┌─ MATERIAL PROVIDED
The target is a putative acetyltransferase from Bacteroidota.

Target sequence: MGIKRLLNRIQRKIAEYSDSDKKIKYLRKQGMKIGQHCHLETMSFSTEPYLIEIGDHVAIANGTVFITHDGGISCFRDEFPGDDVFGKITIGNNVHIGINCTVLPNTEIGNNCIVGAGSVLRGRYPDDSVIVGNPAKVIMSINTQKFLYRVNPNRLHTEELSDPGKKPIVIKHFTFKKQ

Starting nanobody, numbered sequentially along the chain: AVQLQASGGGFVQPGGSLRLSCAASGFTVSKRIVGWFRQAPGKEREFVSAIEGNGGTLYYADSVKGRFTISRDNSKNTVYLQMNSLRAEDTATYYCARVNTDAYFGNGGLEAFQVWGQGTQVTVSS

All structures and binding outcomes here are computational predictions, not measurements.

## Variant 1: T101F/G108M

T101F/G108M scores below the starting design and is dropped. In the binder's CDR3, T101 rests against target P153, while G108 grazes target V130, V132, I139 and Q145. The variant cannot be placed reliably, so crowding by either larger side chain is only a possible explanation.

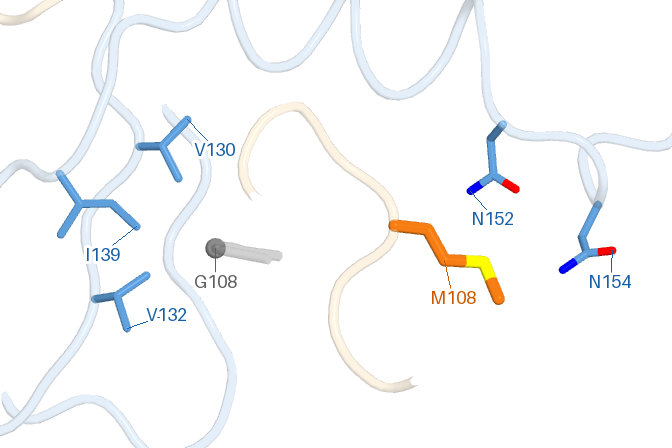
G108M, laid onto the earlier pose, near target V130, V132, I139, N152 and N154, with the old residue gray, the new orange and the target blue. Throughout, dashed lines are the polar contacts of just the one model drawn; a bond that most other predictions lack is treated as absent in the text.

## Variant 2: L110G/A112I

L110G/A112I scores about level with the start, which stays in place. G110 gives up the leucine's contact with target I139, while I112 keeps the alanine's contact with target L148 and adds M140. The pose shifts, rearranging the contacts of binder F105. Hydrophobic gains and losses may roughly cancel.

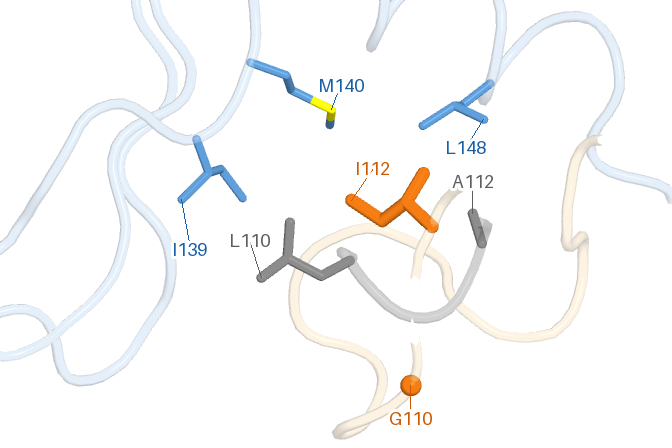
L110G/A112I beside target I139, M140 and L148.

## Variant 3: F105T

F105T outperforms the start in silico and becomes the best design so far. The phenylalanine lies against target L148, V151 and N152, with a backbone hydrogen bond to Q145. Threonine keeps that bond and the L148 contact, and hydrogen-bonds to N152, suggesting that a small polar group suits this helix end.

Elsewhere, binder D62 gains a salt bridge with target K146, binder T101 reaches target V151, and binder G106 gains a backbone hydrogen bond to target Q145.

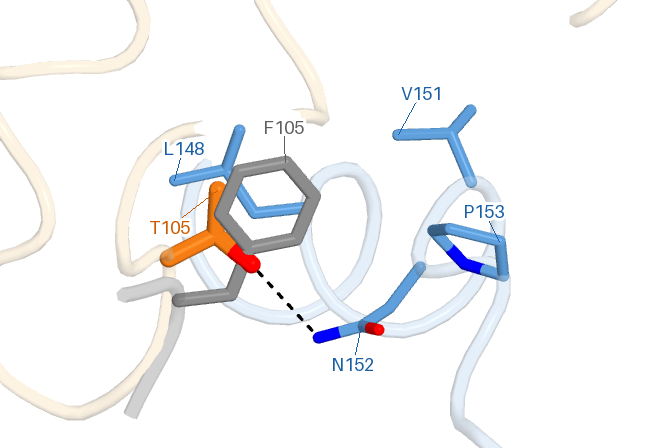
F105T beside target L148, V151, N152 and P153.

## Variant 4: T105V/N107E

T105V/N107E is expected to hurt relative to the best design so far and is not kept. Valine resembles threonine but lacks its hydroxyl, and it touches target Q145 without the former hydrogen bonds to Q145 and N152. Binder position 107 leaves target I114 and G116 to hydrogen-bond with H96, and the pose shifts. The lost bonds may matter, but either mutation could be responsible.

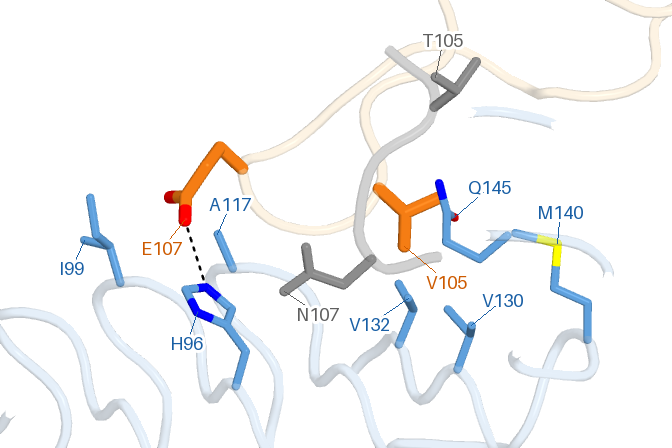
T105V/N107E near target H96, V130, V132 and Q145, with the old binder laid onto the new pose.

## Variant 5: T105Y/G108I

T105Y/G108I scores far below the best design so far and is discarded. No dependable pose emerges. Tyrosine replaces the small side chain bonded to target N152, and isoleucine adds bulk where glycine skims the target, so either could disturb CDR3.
└─
[WHAT TO PRODUCE]: Leave the pictures out. Output, exactly, the lines of the material above starting at the line containing "T101F/G108M scores below" and ending at the line containing "## Variant 5: T105Y/G108I".

[REPLY TO THE EXERCISE]:
T101F/G108M scores below the starting design and is dropped. In the binder's CDR3, T101 rests against target P153, while G108 grazes target V130, V132, I139 and Q145. The variant cannot be placed reliably, so crowding by either larger side chain is only a possible explanation.

G108M, laid onto the earlier pose, near target V130, V132, I139, N152 and N154, with the old residue gray, the new orange and the target blue. Throughout, dashed lines are the polar contacts of just the one model drawn; a bond that most other predictions lack is treated as absent in the text.

## Variant 2: L110G/A112I

L110G/A112I scores about level with the start, which stays in place. G110 gives up the leucine's contact with target I139, while I112 keeps the alanine's contact with target L148 and adds M140. The pose shifts, rearranging the contacts of binder F105. Hydrophobic gains and losses may roughly cancel.

L110G/A112I beside target I139, M140 and L148.

## Variant 3: F105T

F105T outperforms the start in silico and becomes the best design so far. The phenylalanine lies against target L148, V151 and N152, with a backbone hydrogen bond to Q145. Threonine keeps that bond and the L148 contact, and hydrogen-bonds to N152, suggesting that a small polar group suits this helix end.

Elsewhere, binder D62 gains a salt bridge with target K146, binder T101 reaches target V151, and binder G106 gains a backbone hydrogen bond to target Q145.

F105T beside target L148, V151, N152 and P153.

## Variant 4: T105V/N107E

T105V/N107E is expected to hurt relative to the best design so far and is not kept. Valine resembles threonine but lacks its hydroxyl, and it touches target Q145 without the former hydrogen bonds to Q145 and N152. Binder position 107 leaves target I114 and G116 to hydrogen-bond with H96, and the pose shifts. The lost bonds may matter, but either mutation could be responsible.

T105V/N107E near target H96, V130, V132 and Q145, with the old binder laid onto the new pose.

## Variant 5: T105Y/G108I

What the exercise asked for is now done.